According to a 2005 Rice University survey by Elaine Howard-Eckland, 66% of all scientists surveyed said that they believed in God. Pretty good. But when the researchers divided the survey responses by area of expertise, namely natural vs. social science, they found startling differences. Natural scientists are less likely to believe in God than are social scientists.

Other studies support these results.

According to a 1998 survey of members of the National Academy of Sciences (NAS), nearly 95% of biologists are either atheists or agnostics, much higher than all scientists in general! (SOURCE: Larry Witham, Where Darwin Meets the Bible (New York: Oxford University Press, 2002.)

Similarly, according to a 2003 Cornell survey of leading evolutionists, a whopping 87% deny existence of God, 88% disbelieve in life after death, and 90% reject idea that evolution directed toward “ultimate purpose!” (SOURCE: Gregory W. Graffin and William B. Provine, Evolution, Religion and Free Will, American Scientist, vol. 95 (July-August 2007.)

And according to a 2007 national survey of faculty at colleges and universities, more than 60% of all college biologists consider themselves atheists or agnostics! (SOURCE: Neil Gross and Solon Simmons, How Religious are America’s College and University Professors? Feb. 6, 2007.)

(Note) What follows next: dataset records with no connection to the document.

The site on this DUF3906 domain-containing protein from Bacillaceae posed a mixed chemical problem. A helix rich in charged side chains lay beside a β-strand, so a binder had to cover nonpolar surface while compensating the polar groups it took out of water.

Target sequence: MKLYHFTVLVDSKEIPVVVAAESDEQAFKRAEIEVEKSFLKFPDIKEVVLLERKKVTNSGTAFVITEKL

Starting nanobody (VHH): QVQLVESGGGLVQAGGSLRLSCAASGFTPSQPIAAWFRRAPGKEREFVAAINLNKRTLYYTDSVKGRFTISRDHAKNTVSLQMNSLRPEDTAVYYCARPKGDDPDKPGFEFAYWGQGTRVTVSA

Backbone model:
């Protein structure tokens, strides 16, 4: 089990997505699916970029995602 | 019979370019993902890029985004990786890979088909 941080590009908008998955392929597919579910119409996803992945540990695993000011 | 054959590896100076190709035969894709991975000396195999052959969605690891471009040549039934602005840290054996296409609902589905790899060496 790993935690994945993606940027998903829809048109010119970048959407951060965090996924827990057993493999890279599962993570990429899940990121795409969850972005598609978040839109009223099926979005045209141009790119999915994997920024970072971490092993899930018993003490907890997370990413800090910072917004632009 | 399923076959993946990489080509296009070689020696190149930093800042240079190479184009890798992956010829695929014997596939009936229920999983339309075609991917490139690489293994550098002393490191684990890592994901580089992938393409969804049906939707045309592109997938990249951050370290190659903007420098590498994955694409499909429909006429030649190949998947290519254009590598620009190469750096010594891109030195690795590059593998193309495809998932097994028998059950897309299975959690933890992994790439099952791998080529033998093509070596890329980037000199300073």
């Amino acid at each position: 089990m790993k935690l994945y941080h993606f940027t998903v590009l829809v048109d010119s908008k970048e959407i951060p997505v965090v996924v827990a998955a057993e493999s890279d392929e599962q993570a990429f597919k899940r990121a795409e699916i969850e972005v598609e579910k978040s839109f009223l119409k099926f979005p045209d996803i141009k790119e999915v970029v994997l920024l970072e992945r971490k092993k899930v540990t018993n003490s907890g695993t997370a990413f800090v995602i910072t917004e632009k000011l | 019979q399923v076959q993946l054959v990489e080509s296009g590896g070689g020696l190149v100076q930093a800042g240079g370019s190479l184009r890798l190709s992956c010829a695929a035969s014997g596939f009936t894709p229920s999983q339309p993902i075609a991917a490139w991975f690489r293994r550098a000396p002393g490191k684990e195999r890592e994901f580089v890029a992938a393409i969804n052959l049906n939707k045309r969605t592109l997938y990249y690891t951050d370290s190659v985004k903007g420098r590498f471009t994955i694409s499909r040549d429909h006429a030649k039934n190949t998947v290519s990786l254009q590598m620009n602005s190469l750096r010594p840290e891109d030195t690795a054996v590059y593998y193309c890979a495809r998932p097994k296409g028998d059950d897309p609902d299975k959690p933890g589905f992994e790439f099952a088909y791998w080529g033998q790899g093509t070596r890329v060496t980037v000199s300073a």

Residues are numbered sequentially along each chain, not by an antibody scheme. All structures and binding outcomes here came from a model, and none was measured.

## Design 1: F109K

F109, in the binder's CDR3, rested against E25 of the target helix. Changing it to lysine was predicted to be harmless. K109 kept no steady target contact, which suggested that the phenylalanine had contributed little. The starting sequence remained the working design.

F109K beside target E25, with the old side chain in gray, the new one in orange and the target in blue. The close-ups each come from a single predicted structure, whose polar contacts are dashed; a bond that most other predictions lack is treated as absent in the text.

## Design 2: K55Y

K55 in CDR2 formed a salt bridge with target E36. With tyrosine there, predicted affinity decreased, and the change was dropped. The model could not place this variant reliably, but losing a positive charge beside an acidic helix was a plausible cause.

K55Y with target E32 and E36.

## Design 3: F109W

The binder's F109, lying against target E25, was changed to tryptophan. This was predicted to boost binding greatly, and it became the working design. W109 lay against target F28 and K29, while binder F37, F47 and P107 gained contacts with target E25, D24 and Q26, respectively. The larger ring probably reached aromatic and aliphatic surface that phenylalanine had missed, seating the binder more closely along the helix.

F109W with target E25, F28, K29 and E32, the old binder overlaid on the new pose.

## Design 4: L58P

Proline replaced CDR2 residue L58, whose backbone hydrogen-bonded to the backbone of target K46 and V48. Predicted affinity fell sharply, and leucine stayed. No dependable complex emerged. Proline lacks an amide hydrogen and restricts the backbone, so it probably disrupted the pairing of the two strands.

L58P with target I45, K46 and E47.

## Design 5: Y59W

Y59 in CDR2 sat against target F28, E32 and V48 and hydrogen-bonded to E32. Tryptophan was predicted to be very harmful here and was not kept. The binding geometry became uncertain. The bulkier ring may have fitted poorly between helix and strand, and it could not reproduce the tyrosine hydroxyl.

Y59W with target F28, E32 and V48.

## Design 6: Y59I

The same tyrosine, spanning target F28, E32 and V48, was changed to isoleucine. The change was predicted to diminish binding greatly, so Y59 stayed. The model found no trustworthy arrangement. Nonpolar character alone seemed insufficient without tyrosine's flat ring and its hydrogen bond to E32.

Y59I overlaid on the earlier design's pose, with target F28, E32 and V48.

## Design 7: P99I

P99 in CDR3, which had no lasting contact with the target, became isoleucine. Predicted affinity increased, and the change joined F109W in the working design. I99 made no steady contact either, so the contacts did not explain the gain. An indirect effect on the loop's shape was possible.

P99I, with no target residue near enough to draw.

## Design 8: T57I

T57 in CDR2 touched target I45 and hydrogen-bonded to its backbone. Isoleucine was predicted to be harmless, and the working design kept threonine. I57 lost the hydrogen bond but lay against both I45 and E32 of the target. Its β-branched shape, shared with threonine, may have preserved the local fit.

The scriptures teach us that “by their fruits ye shall know them.” It appears that one of the fruits of the theory of evolution is atheism, or it may be that evolution biology attracts atheists. I expect that both are true, but given that, as President Ezra Taft Benson observed, “Students at universities are sometimes so filled with the doctrines of the world they begin to question the doctrines of the [Lord’s] gospel,” it is fairly safe to conclude that evolution is driving some people away from God.

So what should we do? Well we can’t just stop teaching evolution; it is an important part of science (look at the “Good”). As a scientific theory it has its faults, but that is no reason to stop teaching evolution either. If we start restricting science education to only theories that are perfect, soon there would be no theories left to teach. Science is not perfect. It is an ever progressing and self-correcting manmade endeavor.

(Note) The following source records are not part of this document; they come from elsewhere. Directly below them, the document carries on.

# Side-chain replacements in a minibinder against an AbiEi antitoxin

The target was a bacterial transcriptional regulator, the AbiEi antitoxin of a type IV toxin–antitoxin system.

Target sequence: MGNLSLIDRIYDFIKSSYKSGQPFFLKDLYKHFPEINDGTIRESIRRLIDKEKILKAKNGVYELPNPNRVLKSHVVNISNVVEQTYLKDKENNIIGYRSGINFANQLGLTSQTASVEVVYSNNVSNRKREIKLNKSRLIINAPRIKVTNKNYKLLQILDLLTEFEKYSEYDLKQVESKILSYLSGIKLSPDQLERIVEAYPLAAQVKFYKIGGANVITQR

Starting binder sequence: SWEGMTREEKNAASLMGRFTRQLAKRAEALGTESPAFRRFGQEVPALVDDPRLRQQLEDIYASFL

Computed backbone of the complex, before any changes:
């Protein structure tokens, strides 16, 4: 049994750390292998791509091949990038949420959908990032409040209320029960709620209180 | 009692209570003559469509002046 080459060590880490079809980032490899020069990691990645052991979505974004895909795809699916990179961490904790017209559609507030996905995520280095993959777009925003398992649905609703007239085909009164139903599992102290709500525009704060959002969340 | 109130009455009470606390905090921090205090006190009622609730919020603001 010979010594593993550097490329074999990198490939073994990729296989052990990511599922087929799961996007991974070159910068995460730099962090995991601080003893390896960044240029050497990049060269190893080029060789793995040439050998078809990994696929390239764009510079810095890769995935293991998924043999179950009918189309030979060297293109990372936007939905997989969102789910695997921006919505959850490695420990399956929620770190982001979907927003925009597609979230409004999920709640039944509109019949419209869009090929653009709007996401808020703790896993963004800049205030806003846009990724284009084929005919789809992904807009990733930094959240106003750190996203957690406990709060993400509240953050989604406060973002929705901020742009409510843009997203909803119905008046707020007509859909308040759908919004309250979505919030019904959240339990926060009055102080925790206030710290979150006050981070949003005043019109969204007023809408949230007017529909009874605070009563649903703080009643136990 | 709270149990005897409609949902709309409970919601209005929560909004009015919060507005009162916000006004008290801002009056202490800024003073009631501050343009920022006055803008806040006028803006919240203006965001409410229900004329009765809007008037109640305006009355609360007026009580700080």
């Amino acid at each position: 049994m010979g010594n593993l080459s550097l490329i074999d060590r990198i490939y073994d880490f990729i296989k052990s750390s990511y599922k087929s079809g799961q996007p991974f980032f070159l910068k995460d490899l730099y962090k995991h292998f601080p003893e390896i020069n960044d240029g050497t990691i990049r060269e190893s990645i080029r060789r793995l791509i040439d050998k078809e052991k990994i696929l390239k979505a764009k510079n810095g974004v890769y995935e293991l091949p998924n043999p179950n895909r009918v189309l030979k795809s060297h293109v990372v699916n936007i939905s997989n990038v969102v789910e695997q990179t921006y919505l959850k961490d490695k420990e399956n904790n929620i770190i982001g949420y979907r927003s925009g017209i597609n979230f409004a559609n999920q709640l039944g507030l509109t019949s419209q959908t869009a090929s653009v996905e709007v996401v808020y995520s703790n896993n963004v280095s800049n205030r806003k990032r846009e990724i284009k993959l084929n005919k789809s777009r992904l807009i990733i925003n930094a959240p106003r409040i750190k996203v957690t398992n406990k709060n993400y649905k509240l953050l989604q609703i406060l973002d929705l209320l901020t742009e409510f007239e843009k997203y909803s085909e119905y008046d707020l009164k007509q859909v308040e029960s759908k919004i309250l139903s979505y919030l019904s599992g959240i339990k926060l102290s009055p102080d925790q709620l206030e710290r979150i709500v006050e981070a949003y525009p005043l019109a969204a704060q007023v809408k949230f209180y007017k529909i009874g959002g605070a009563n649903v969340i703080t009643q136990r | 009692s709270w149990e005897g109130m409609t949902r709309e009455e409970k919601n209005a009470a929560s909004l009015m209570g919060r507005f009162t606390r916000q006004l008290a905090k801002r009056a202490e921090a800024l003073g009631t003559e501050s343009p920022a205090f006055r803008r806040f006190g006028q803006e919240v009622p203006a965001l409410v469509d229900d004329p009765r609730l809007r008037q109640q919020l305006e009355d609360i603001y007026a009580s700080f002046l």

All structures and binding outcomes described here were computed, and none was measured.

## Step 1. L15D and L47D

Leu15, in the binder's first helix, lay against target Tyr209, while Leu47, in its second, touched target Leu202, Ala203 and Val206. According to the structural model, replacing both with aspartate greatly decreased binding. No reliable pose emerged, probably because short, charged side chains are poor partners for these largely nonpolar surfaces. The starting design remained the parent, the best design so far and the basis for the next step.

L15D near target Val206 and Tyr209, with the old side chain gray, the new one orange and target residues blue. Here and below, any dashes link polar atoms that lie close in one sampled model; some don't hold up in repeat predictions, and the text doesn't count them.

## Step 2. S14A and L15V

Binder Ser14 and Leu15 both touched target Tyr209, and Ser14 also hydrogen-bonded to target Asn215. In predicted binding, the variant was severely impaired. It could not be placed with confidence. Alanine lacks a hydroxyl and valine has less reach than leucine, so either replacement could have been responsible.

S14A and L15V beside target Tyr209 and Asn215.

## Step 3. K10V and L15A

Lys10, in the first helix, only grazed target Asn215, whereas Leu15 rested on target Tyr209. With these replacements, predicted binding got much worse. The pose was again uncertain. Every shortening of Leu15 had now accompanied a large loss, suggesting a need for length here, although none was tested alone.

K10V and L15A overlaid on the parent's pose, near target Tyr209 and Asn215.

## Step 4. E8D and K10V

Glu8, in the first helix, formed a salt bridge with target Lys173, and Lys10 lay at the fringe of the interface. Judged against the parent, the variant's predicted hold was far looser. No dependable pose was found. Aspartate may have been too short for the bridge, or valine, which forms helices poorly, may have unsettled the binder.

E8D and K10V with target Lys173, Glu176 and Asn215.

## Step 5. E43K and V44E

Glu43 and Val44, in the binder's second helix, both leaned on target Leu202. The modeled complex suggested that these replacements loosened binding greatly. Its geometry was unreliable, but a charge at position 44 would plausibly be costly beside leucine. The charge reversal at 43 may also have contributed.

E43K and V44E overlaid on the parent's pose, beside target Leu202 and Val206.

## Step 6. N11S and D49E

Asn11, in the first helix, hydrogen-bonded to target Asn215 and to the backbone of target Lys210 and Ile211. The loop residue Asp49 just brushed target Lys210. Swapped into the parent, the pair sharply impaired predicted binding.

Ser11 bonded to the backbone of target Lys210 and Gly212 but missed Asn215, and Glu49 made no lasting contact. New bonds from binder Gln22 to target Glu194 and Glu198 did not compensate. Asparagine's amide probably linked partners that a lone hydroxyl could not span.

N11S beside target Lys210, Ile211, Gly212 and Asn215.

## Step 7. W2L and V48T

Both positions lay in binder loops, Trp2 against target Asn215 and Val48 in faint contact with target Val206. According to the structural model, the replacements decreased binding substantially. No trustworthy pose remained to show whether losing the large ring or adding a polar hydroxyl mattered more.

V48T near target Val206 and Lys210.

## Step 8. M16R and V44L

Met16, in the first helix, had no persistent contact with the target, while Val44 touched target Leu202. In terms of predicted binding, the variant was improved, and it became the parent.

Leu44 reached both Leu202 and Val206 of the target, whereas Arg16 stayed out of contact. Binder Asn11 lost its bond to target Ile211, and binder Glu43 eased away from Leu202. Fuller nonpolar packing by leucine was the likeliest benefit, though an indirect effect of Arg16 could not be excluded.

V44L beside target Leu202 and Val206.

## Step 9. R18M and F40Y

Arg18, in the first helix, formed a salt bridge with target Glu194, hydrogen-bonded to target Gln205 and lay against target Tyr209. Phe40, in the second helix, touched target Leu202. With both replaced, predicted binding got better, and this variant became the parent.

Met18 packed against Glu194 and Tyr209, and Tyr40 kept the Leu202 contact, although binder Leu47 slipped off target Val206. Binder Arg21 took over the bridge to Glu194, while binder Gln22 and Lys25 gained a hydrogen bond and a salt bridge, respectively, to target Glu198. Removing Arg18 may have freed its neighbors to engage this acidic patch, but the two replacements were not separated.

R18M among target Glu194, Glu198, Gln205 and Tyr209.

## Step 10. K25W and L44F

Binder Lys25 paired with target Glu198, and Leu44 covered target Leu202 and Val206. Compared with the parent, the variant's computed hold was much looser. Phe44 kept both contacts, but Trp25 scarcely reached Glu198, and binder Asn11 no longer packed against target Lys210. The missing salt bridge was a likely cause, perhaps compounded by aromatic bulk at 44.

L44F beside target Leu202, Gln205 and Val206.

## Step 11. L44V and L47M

From an LDS perspective, I think the key is to make LDS youngsters aware of the mechanistic assumptions underlying evolution. We commit a grave injustice by pretending that evolution is free from faults, especially those faults that are at odds with the gospel. More importantly, we need to help our youth develop a strong testimony of the gospel so that they will not be deceived by evolution’s atheistic allure.  In other words, the perfect mix is a good understanding of evolution (including its underlying assumptions) and a strong testimony of the gospel. With a sound understanding of evolution and the gospel, we can celebrate the Good without fearing the Bad and the Ugly.